1 Peter 2

If it’s hard getting started with these non-Paul letters, join the live conversation today at the chapel, 12:30-2pm, or talk with me anytime. I already hear that some of you can’t hear this as ‘pastoral, liturgical’ discourse, without some legalistic, quasi-judicial voice from your past interrupting and using the same words to justify who belongs and is ‘saved’, and who is going to hell.

Perhaps it was ever thus, and why this letter moves from its introduction to acknowledging the risks of less worthy attitudes and feelings. Don’t come clinging to your self-justifying pride in this devotional study, as if you were academics or ecclesiastical bureaucrats! Come to nurse, taste and see, God is good. Grow like a baby, build like a bit of brick and mortar on a ‘living stone’ – part of a collective, a movement, not a superior elite individual star!

Collectively, as a people, we claim this promise, using the language of Hebrew scriptures. Did you catch the echoes from our recent reading of The Twelve: once you were no people, now you are God’s people? Imagine yourselves as resident aliens, landed immigrants or asylum seekers, trying to avoid harassment and earn your welcome by the powers-that-be. Living in Turkey, under Roman governors – don’t give our people a bad name as Christians!

The argument is launched halfway through today’s reading, and continues tomorrow, that sounds like a lot of law and order talk. Slaves, obey your masters even if they are jerks! Karl Marx blamed us Methodists of frustrating the possibility of revolution in industrial England, for piety like this. If we are in charge, with power, running the show, this submission talk is as bad as Romans 13 was when we read it last fall, in the echoes of Trump’s acolytes. But if we are resident aliens, wetback ‘illegals’ ourselves, this advice is shrewd.

Today’s teaching concludes by developing the Second Isaiah vision songs, of a Suffering Servant. This is not a hero, a gunslinger or a revolutionary, but one who, like us, does not get their ‘just deserts’, but suffers unjustly. Isaiah’s model is offered as the way to understand Jesus, and in turn the way that we should behave within any social order of this age. We who wandered astray, can claim the comforts of being part of a flock with a shepherd, even if that means individually that we in our turn may be led ‘like lambs to slaughter’.

Close to my word quota today – we’ll keep up the conversation tomorrow.

1 Peter 2

Text: NRSV

1 Rid yourselves, therefore, of all malice, and all guile, insincerity, envy, and all slander.

2Like newborn infants, long for the pure, spiritual milk, so that by it you may grow into salvation—

3if indeed you have tasted that the Lord is good.

4 Come to him, a living stone, though rejected by mortals yet chosen and precious in God’s sight, and

5like living stones, let yourselves be built into a spiritual house, to be a holy priesthood, to offer spiritual sacrifices acceptable to God through Jesus Christ.
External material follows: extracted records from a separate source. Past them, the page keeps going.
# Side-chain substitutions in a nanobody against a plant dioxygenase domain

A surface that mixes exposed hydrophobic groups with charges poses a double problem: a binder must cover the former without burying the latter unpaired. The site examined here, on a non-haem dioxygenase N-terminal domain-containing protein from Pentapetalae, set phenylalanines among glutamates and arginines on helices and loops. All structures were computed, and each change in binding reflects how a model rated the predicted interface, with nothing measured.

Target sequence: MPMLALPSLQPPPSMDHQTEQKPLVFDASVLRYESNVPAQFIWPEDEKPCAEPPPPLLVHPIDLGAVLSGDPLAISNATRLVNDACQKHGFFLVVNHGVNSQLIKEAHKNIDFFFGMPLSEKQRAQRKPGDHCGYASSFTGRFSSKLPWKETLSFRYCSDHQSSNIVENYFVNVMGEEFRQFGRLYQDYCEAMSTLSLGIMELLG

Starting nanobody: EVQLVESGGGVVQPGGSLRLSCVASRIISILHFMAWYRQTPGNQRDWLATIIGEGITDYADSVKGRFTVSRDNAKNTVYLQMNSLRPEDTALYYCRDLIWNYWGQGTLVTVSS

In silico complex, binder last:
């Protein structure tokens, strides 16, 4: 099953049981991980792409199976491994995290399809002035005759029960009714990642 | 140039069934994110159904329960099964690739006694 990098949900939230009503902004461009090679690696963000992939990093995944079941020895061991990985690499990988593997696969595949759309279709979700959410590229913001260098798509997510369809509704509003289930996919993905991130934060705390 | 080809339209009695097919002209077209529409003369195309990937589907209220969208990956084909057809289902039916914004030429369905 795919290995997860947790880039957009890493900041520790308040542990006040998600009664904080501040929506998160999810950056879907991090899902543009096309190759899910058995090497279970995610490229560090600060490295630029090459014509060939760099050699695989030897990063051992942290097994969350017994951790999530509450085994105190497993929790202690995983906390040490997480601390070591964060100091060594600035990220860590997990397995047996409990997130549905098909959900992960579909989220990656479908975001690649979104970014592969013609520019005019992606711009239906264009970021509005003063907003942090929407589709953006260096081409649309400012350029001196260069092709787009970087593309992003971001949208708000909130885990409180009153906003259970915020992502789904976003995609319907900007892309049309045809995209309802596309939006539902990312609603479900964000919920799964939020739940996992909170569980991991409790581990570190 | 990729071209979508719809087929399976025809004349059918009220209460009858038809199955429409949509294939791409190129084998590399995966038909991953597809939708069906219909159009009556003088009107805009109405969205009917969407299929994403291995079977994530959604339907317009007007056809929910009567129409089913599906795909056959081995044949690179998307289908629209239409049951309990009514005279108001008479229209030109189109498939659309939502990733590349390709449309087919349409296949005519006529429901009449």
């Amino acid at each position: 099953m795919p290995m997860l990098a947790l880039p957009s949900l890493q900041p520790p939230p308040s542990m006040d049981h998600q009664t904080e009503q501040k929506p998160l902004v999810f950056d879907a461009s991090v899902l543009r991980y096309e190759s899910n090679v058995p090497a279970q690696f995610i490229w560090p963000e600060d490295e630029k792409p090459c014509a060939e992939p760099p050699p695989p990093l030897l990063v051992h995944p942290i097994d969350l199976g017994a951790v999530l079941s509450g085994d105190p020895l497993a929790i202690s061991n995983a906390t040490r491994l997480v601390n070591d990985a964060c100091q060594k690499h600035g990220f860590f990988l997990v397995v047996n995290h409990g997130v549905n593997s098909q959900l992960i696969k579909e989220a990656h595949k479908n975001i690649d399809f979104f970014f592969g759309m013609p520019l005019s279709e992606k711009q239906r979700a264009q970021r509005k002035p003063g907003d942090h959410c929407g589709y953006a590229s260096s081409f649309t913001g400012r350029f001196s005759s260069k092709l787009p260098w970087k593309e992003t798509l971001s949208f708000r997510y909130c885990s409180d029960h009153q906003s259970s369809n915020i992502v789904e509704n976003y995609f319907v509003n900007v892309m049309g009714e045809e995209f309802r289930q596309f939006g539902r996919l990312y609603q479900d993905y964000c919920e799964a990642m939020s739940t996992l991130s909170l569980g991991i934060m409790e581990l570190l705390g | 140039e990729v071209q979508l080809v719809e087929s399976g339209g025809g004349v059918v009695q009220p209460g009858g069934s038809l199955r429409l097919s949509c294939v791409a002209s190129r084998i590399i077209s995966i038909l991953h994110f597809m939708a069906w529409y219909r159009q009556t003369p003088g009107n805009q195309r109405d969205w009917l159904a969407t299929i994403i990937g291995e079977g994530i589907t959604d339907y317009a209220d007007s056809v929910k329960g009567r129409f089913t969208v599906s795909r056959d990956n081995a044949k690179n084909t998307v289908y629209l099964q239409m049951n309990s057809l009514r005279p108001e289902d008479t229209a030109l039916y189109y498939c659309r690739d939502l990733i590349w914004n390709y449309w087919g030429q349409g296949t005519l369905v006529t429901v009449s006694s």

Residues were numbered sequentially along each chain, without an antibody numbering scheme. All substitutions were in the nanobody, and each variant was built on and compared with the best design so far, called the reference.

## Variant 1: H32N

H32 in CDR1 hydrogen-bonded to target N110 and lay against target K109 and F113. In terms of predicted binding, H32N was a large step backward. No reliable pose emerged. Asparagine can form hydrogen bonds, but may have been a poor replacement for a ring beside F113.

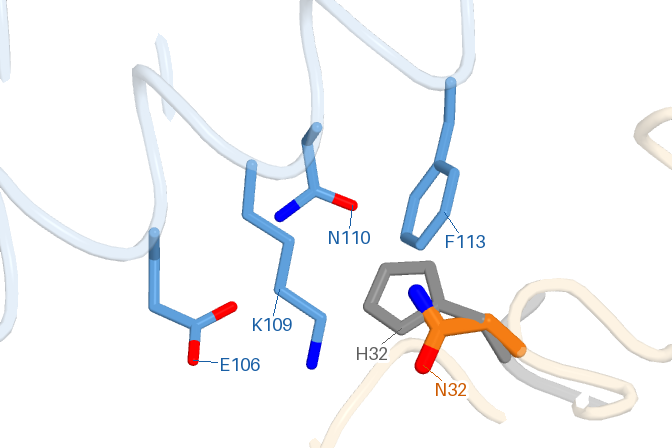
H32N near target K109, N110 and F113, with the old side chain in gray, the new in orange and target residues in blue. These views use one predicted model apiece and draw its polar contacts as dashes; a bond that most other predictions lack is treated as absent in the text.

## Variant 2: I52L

6For it stands in scripture: ‘See, I am laying in Zion a stone, a cornerstone chosen and precious; and whoever believes in him will not be put to shame.’
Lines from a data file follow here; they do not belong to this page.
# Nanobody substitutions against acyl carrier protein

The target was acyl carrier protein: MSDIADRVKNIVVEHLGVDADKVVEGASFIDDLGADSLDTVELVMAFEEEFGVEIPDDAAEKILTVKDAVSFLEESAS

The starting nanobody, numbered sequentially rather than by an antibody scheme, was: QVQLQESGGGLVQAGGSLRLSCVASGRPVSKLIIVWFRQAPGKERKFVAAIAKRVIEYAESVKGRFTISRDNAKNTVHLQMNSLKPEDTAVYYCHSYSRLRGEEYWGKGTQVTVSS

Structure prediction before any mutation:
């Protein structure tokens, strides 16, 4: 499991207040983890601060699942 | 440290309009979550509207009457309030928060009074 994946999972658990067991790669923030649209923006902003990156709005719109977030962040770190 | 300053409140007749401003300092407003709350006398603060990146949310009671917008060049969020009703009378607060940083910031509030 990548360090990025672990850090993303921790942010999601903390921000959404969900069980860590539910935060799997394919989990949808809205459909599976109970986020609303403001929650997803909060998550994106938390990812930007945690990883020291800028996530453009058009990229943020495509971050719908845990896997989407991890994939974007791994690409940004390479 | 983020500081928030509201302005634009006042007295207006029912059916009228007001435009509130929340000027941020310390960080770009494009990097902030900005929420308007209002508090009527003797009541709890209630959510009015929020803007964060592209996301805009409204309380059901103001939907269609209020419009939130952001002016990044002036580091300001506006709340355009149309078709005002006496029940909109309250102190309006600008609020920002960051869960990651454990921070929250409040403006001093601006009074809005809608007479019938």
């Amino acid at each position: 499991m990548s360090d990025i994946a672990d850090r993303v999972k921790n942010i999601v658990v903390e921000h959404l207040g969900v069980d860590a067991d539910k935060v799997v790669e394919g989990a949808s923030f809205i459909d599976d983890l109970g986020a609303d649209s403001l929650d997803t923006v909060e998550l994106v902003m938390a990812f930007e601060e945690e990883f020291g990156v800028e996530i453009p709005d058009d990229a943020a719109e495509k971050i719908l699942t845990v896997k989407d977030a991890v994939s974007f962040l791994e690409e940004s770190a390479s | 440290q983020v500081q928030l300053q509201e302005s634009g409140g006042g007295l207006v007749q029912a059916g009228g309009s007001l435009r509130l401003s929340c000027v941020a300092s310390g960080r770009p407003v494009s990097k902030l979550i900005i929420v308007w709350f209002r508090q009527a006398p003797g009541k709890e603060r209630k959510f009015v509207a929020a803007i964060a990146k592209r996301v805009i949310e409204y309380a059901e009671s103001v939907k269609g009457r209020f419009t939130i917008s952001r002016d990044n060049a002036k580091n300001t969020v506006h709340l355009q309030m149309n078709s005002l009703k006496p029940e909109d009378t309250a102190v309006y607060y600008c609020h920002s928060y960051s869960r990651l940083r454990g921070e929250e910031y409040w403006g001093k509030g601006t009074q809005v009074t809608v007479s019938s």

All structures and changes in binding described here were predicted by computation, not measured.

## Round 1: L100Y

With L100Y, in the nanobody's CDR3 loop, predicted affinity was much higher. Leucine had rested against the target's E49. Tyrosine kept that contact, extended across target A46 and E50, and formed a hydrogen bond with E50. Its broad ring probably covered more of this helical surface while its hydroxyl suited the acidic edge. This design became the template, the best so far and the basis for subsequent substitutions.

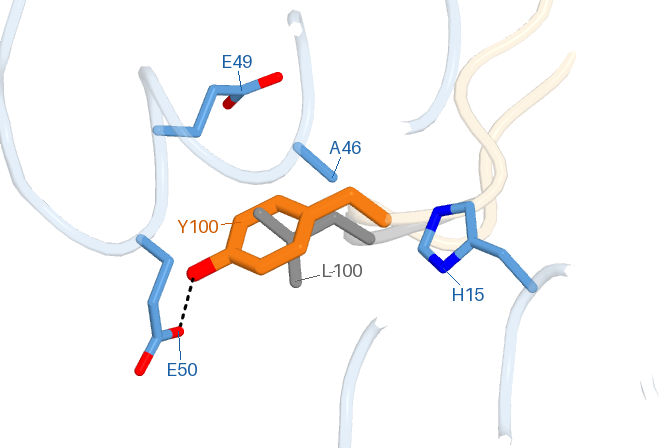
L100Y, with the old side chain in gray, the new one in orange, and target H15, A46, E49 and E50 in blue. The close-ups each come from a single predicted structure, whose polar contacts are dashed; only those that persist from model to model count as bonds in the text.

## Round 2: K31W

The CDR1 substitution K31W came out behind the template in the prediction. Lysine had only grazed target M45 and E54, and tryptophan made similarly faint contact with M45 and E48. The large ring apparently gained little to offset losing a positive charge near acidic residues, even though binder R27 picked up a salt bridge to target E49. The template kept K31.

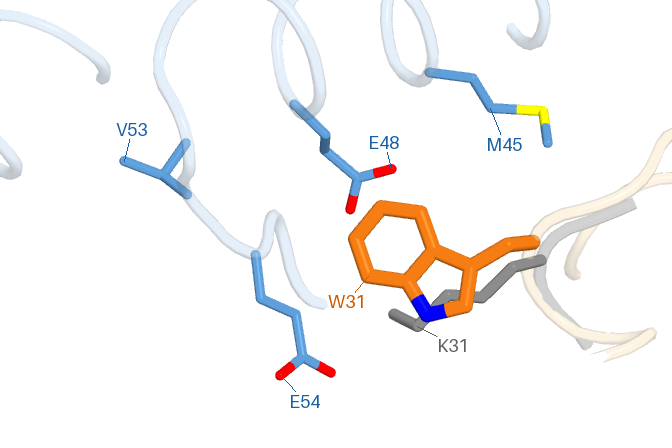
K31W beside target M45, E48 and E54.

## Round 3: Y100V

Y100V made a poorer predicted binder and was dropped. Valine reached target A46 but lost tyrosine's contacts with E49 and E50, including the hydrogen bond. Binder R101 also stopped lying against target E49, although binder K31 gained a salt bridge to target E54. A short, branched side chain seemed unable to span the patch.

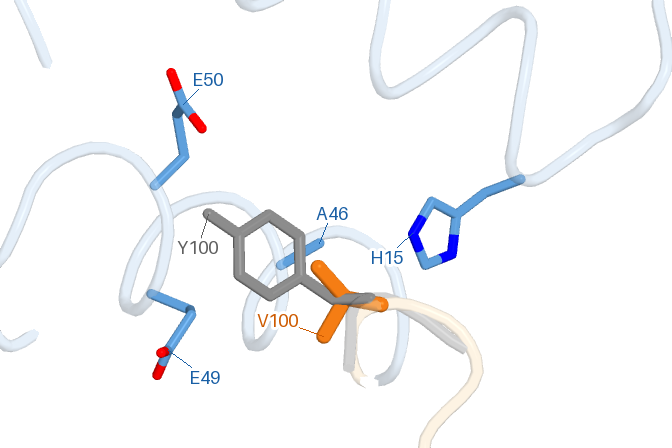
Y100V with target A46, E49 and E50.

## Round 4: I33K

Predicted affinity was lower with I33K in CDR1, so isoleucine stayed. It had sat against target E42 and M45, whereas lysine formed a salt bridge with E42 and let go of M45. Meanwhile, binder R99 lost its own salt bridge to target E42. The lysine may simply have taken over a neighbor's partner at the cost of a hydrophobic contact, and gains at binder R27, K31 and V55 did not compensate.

7To you then who believe, he is precious; but for those who do not believe, ‘The stone that the builders rejected has become the very head of the corner’,

8and ‘A stone that makes them stumble, and a rock that makes them fall.’ They stumble because they disobey the word, as they were destined to do.
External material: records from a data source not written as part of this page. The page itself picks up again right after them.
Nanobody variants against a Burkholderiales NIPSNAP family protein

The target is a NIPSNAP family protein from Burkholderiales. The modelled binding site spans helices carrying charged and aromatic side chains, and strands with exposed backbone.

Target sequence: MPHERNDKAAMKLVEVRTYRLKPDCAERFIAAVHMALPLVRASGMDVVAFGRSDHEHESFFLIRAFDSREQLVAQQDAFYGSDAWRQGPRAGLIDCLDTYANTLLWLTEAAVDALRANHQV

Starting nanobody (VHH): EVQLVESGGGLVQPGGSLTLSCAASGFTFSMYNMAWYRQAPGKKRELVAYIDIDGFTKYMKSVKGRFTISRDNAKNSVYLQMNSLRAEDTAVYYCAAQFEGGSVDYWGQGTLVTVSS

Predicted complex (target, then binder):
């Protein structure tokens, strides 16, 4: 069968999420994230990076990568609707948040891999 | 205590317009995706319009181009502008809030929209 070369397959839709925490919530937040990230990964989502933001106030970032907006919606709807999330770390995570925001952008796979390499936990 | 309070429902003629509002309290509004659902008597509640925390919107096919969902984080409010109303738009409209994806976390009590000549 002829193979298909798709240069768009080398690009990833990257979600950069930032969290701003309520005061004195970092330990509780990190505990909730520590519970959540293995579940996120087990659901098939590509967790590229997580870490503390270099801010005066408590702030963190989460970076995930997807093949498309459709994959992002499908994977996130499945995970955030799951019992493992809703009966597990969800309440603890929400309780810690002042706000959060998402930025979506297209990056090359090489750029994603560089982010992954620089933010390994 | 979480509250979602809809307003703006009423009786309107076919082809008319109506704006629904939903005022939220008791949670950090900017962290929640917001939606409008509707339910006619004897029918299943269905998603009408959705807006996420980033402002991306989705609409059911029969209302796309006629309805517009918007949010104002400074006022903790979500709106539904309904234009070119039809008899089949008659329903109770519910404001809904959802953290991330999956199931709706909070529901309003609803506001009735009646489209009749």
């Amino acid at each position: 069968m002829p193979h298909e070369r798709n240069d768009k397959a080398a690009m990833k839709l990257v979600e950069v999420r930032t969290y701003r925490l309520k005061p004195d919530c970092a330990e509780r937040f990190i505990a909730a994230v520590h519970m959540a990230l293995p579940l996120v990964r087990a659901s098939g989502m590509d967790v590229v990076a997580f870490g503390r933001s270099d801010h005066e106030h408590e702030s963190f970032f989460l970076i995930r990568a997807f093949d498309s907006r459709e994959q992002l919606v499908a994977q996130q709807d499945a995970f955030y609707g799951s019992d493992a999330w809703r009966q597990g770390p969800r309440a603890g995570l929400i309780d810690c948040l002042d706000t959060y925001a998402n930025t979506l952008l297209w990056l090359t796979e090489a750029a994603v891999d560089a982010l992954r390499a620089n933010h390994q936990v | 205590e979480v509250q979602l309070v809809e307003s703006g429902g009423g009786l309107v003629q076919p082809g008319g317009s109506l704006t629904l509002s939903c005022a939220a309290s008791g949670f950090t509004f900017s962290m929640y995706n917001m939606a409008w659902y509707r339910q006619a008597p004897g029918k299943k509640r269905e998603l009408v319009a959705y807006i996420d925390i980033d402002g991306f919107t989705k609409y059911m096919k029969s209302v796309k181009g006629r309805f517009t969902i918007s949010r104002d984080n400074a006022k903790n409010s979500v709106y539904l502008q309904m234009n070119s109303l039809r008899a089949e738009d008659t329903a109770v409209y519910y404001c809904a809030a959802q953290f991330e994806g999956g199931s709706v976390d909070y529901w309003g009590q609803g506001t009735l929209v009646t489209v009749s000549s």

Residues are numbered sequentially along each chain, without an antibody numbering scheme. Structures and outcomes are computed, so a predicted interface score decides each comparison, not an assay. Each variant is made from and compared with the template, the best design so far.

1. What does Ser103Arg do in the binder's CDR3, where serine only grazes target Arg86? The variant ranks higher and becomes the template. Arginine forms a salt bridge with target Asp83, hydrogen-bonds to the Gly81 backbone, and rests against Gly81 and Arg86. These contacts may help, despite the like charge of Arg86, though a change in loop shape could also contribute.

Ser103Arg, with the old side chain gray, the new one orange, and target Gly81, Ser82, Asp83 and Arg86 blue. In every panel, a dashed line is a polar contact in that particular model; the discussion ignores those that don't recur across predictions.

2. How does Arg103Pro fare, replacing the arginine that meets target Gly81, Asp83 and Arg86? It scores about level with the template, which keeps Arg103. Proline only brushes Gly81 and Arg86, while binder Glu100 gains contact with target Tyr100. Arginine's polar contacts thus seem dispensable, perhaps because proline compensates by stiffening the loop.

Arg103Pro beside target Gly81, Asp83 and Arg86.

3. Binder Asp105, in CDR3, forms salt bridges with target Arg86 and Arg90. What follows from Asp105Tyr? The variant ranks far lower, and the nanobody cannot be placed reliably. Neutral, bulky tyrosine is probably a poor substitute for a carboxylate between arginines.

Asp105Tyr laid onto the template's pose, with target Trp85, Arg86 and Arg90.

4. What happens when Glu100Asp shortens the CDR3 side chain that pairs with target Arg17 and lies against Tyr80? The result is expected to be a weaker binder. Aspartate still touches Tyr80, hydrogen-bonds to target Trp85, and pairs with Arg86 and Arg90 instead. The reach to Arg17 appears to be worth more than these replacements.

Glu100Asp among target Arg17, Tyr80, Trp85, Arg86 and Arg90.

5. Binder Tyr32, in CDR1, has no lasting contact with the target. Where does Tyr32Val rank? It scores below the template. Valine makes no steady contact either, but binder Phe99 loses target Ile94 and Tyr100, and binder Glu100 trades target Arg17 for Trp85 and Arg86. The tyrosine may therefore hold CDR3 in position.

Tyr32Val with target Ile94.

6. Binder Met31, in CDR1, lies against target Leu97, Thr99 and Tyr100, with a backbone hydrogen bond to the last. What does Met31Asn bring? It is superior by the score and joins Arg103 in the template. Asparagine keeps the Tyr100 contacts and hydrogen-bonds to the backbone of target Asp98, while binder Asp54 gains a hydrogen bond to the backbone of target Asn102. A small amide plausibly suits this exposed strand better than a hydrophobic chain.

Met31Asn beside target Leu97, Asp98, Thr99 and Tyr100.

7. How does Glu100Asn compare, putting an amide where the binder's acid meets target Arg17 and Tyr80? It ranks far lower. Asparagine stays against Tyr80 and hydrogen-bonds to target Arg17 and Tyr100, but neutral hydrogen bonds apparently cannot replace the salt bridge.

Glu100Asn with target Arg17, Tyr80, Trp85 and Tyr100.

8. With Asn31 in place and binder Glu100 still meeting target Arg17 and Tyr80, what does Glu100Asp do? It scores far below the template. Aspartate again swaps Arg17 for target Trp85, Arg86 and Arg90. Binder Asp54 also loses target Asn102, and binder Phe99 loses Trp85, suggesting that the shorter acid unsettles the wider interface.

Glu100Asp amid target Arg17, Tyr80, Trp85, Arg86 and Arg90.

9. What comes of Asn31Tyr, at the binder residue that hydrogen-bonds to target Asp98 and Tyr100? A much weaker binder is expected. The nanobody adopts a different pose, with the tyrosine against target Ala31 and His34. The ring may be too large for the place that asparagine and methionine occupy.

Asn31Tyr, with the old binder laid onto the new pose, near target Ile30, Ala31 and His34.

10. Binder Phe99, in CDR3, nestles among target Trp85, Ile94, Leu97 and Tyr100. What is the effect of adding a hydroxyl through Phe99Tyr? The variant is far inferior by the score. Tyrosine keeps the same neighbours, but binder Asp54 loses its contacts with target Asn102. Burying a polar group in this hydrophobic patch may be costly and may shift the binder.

9 But you are a chosen race, a royal priesthood, a holy nation, God’s own people, in order that you may proclaim the mighty acts of him who called you out of darkness into his marvellous light.

10 Once you were not a people, but now you are God’s people; once you had not received mercy, but now you have received mercy.

11 Beloved, I urge you as aliens and exiles to abstain from the desires of the flesh that wage war against the soul.

12Conduct yourselves honourably among the Gentiles, so that, though they malign you as evildoers, they may see your honourable deeds and glorify God when he comes to judge.

13 For the Lord’s sake accept the authority of every human institution, whether of the emperor as supreme,

14or of governors, as sent by him to punish those who do wrong and to praise those who do right.

15For it is God’s will that by doing right you should silence the ignorance of the foolish.

16As servants of God, live as free people, yet do not use your freedom as a pretext for evil.

17Honour everyone. Love the family of believers. Fear God. Honour the emperor.

18 Slaves, accept the authority of your masters with all deference, not only those who are kind and gentle but also those who are harsh.

19For it is to your credit if, being aware of God, you endure pain while suffering unjustly.

20If you endure when you are beaten for doing wrong, where is the credit in that? But if you endure when you do right and suffer for it, you have God’s approval.

21For to this you have been called, because Christ also suffered for you, leaving you an example, so that you should follow in his steps.

22 ‘He committed no sin, and no deceit was found in his mouth.’

23When he was abused, he did not return abuse; when he suffered, he did not threaten; but he entrusted himself to the one who judges justly.

24He himself bore our sins in his body on the cross, so that, free from sins, we might live for righteousness; by his wounds you have been healed.

25For you were going astray like sheep, but now you have returned to the shepherd and guardian of your souls.